Extracted records
—————
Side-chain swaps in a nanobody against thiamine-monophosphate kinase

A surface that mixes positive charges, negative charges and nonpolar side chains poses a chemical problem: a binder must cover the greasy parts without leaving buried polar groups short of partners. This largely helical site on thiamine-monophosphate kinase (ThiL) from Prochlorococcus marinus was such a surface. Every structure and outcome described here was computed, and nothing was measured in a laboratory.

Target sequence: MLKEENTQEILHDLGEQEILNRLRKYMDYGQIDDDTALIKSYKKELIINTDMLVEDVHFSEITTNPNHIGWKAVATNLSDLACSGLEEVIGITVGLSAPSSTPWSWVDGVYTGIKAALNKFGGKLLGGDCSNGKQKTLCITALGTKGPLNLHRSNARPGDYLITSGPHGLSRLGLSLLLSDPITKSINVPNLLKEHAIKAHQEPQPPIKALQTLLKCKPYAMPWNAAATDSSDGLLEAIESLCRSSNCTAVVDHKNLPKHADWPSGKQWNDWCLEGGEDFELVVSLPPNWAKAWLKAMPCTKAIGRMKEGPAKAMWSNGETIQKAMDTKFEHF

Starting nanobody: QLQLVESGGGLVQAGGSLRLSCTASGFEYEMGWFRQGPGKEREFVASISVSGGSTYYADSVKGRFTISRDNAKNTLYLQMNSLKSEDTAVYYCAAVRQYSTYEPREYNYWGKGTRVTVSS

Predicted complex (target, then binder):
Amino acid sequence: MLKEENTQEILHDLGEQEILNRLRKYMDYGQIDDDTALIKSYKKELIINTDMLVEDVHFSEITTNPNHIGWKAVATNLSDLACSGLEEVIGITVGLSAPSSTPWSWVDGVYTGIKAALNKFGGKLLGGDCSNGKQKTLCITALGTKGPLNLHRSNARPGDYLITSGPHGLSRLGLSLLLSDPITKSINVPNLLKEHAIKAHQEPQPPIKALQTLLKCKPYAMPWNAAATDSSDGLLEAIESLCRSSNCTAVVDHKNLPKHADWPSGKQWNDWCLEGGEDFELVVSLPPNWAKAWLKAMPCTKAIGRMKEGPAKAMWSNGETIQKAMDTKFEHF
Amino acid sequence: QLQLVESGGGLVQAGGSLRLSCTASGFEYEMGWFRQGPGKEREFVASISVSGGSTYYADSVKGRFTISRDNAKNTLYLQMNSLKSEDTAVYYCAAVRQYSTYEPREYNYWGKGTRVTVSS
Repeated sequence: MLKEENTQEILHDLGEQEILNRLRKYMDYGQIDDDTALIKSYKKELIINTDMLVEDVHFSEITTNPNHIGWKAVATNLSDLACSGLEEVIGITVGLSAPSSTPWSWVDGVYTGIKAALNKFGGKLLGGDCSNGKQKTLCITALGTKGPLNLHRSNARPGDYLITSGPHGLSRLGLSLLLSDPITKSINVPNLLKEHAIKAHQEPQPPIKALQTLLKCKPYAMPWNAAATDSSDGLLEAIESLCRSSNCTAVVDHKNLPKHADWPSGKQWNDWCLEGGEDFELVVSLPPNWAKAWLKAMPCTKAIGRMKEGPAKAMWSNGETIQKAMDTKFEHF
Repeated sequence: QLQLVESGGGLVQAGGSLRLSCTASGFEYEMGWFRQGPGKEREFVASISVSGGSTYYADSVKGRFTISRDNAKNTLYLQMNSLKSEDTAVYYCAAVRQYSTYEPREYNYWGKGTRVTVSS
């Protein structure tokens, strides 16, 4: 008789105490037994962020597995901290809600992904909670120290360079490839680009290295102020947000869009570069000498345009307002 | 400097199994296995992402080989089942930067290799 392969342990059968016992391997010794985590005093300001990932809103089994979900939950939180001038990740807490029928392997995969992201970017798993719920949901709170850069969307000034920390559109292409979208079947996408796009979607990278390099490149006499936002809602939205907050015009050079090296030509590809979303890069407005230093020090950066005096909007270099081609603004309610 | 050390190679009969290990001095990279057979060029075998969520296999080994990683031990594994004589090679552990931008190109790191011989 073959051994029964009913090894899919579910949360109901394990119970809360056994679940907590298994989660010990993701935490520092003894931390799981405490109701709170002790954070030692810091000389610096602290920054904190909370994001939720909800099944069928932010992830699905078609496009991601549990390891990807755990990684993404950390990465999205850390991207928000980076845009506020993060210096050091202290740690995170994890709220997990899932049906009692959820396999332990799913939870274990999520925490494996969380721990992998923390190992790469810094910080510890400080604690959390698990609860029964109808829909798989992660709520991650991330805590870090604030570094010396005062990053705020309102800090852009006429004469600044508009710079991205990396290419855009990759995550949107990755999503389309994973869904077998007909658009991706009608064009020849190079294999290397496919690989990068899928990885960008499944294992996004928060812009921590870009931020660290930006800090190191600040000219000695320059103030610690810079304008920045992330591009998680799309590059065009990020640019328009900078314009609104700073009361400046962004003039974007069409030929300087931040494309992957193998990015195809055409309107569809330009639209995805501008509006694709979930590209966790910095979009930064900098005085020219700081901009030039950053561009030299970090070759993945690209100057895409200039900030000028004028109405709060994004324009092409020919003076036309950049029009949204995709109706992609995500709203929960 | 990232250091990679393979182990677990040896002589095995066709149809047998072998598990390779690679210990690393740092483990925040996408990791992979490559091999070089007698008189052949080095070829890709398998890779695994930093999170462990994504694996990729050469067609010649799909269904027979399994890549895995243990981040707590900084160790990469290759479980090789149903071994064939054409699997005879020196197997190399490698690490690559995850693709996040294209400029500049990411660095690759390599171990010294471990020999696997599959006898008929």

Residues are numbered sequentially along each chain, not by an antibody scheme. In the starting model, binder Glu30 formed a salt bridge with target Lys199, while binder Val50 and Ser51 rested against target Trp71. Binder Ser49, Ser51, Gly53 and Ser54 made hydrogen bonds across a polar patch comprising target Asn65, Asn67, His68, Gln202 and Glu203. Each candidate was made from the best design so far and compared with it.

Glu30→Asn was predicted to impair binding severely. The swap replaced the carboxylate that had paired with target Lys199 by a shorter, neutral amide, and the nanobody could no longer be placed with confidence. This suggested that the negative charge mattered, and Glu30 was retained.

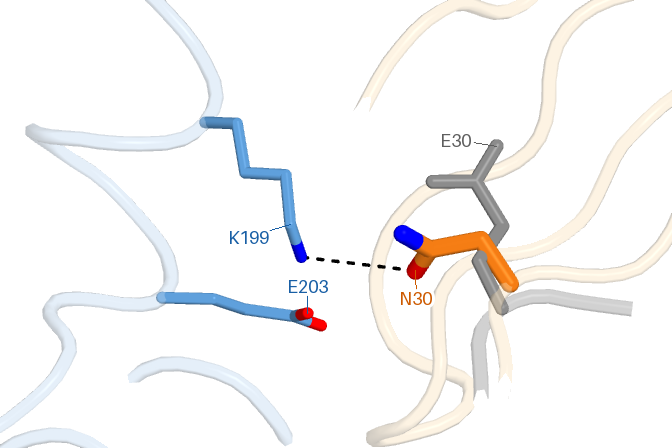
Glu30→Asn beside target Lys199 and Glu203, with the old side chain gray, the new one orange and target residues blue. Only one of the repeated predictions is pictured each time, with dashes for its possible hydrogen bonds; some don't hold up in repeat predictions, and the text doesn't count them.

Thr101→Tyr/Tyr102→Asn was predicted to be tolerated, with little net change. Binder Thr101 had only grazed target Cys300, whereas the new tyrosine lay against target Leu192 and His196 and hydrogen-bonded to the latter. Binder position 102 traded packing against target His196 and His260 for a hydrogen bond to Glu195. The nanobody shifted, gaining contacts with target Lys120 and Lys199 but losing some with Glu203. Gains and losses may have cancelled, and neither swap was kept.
—————
## What the exercise asks
Only the lines from the beginning of the entries through the line bearing "A surface that" should be returned, each exactly as written.

## Task solution
Side-chain swaps in a nanobody against thiamine-monophosphate kinase

A surface that mixes positive charges, negative charges and nonpolar side chains poses a chemical problem: a binder must cover the greasy parts without leaving buried polar groups short of partners. This largely helical site on thiamine-monophosphate kinase (ThiL) from Prochlorococcus marinus was such a surface. Every structure and outcome described here was computed, and nothing was measured in a laboratory.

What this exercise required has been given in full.